時間仿佛在這一刻停滯下來,記憶的碎片在倪溪腦海裏重聚,那些模糊的記憶一下子變得清晰起來。

    原主與裴如海本是青梅竹馬一塊兒長大,互生情愫。裴如海拜潘公為幹爺,本來按照這樣下去,潘巧雲應該與裴如海兩人順利的成親生子相伴一生的。
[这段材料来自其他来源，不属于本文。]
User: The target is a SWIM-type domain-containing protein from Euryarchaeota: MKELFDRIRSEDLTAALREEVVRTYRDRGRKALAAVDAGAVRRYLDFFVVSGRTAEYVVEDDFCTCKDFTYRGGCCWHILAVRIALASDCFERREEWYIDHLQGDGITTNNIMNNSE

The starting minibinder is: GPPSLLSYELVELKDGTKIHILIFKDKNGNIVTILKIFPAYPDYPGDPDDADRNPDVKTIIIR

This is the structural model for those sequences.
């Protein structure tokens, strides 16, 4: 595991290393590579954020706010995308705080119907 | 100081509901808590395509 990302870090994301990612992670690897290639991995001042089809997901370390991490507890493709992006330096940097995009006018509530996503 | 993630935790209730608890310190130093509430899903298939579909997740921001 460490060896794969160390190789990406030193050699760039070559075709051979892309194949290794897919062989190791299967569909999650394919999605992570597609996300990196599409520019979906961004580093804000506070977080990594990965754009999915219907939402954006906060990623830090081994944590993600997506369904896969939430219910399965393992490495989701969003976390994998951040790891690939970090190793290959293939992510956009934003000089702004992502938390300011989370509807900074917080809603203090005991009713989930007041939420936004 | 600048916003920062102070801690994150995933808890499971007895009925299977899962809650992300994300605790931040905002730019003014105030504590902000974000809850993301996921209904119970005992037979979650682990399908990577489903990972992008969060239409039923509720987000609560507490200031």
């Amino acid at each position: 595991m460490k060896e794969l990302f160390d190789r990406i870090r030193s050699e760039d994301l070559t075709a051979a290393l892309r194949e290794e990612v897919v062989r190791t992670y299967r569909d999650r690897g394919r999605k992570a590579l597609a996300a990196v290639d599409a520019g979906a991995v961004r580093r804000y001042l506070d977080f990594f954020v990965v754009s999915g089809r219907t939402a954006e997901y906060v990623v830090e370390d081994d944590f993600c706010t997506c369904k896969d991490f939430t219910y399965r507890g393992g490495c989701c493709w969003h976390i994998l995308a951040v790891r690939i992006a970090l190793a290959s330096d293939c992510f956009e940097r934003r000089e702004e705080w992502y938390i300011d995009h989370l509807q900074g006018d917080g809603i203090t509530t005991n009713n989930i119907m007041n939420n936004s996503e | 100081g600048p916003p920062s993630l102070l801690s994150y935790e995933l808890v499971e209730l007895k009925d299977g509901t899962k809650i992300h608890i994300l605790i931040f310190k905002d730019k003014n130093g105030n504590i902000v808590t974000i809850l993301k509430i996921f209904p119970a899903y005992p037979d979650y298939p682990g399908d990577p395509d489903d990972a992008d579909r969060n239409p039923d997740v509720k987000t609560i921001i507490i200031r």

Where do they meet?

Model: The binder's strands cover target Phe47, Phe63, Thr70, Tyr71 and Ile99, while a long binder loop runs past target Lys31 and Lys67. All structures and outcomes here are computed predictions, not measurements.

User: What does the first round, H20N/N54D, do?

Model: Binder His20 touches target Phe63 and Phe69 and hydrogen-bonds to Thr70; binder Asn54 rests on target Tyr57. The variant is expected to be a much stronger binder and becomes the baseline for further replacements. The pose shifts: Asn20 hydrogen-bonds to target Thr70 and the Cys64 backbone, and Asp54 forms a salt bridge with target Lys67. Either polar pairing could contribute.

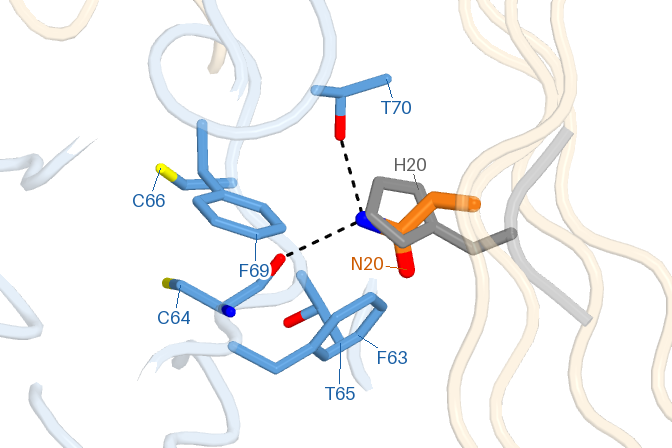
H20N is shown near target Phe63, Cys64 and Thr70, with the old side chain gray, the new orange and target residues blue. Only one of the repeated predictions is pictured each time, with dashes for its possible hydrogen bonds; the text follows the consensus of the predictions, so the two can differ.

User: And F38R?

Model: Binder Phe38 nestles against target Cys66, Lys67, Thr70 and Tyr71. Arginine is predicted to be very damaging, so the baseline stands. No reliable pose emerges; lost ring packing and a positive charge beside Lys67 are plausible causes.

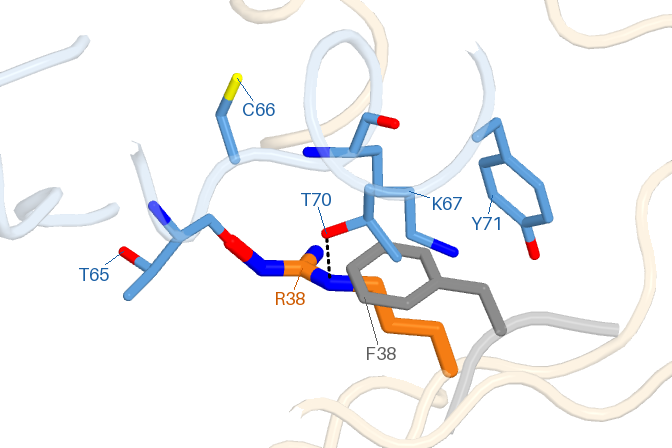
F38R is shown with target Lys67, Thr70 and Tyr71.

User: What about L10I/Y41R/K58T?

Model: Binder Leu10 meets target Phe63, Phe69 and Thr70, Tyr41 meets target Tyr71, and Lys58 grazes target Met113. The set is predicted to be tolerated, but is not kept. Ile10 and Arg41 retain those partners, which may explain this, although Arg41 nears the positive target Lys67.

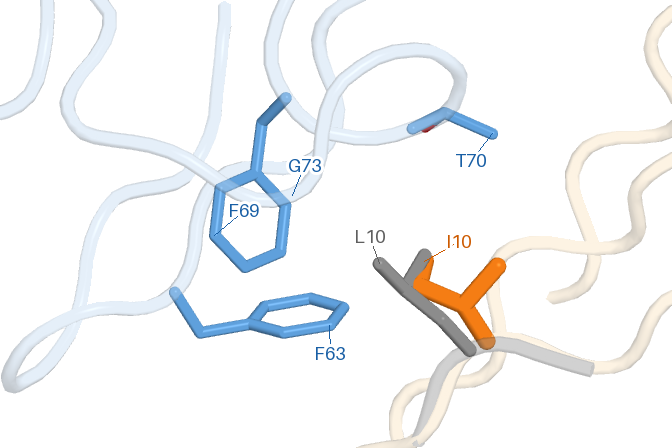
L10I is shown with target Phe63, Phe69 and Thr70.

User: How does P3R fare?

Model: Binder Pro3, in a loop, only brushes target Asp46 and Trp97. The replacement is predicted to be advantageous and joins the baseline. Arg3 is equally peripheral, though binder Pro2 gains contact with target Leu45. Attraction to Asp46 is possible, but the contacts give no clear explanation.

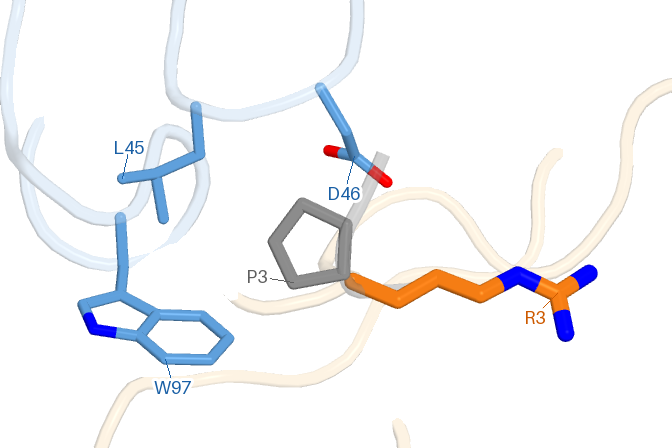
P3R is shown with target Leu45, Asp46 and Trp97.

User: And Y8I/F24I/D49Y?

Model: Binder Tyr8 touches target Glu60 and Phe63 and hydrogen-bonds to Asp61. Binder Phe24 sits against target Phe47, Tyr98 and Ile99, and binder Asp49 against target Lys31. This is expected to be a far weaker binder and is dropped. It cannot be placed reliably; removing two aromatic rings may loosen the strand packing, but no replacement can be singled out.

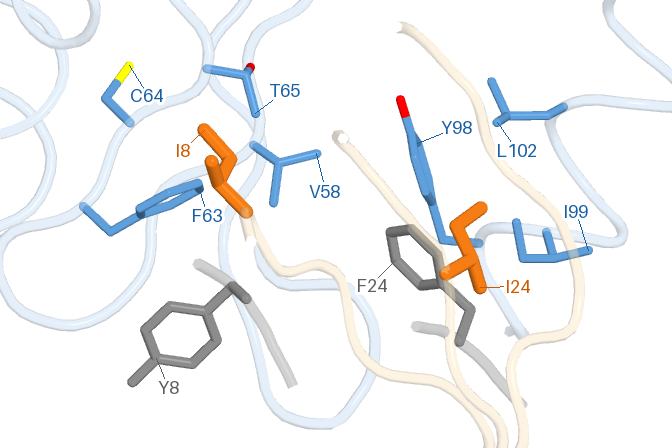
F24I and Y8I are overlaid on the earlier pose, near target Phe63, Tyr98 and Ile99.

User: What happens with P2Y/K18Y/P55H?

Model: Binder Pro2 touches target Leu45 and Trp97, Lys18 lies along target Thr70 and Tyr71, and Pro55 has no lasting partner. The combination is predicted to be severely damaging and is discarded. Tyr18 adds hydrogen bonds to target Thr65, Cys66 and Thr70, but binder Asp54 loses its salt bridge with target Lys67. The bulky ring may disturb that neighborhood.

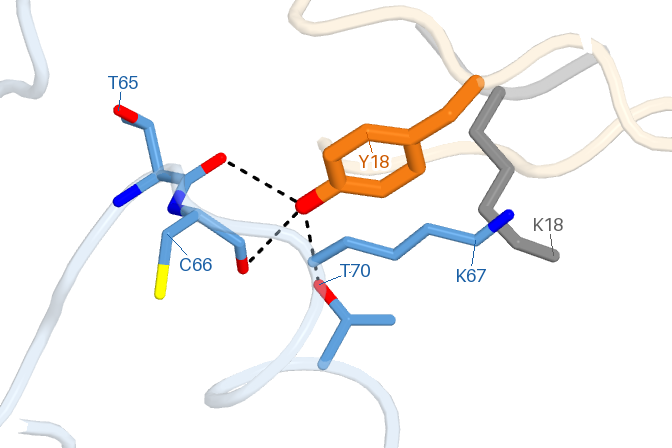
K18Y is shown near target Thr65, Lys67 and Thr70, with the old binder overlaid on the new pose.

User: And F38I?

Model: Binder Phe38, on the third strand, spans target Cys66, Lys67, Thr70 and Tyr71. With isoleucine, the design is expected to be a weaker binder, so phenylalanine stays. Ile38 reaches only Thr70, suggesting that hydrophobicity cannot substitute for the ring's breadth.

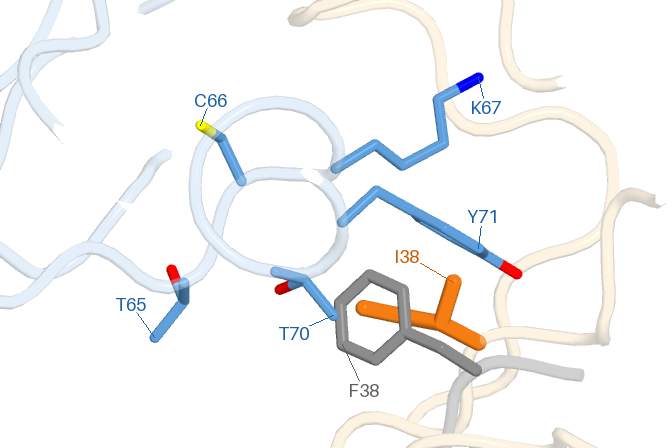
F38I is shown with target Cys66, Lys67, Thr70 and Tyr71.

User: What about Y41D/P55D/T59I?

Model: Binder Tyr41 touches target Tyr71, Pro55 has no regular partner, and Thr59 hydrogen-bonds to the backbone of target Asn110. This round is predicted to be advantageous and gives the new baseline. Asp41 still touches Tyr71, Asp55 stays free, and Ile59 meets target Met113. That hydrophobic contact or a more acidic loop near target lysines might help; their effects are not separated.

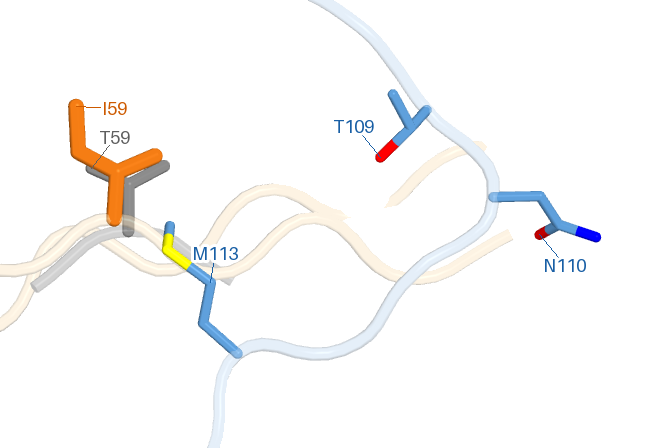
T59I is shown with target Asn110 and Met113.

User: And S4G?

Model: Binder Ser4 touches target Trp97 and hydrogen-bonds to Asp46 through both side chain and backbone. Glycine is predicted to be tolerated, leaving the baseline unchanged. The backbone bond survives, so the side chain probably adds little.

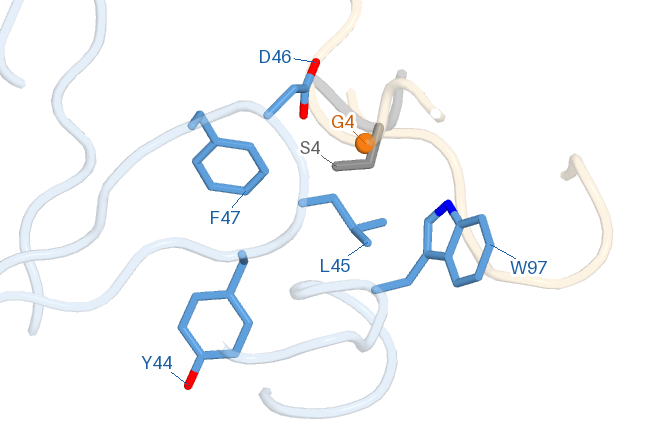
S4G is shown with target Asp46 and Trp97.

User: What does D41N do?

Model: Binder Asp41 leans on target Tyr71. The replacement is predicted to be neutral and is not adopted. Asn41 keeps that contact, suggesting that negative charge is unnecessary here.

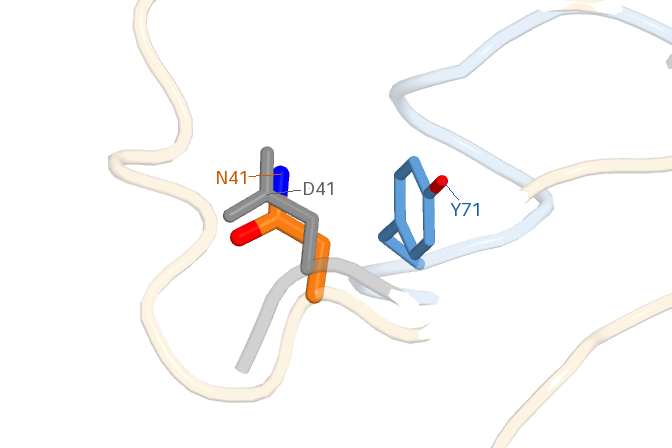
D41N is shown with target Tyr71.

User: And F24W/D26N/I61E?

可惜事與願違,裴如海的父親因得罪了一個高官,不得不散了絨線鋪攜家帶口遠走他鄉。

    臨走前,裴如海約了潘巧雲出來,問潘巧雲願不願意跟他一起走。

    結果自然是潘巧雲拒絕了,她還是個未經曆過風雨的溫室花朵,麵對未知的一切,因為迷惘而退縮。

    彼時的潘巧雲與裴如海,年少固執,潘巧雲的拒絕,讓裴如海心灰意冷,隨後遠走他鄉兩人再也沒有了聯係。

    而潘巧雲隨著年齡漸長,過了一年便被潘公做主嫁給了王押司,兩人倒也算舉案齊眉,王押司後來又帶著一家老小搬到了薊州城內,本來潘巧雲以為她這輩子就這樣平穩的過去了,卻沒想到不過一年,王押司就逝去。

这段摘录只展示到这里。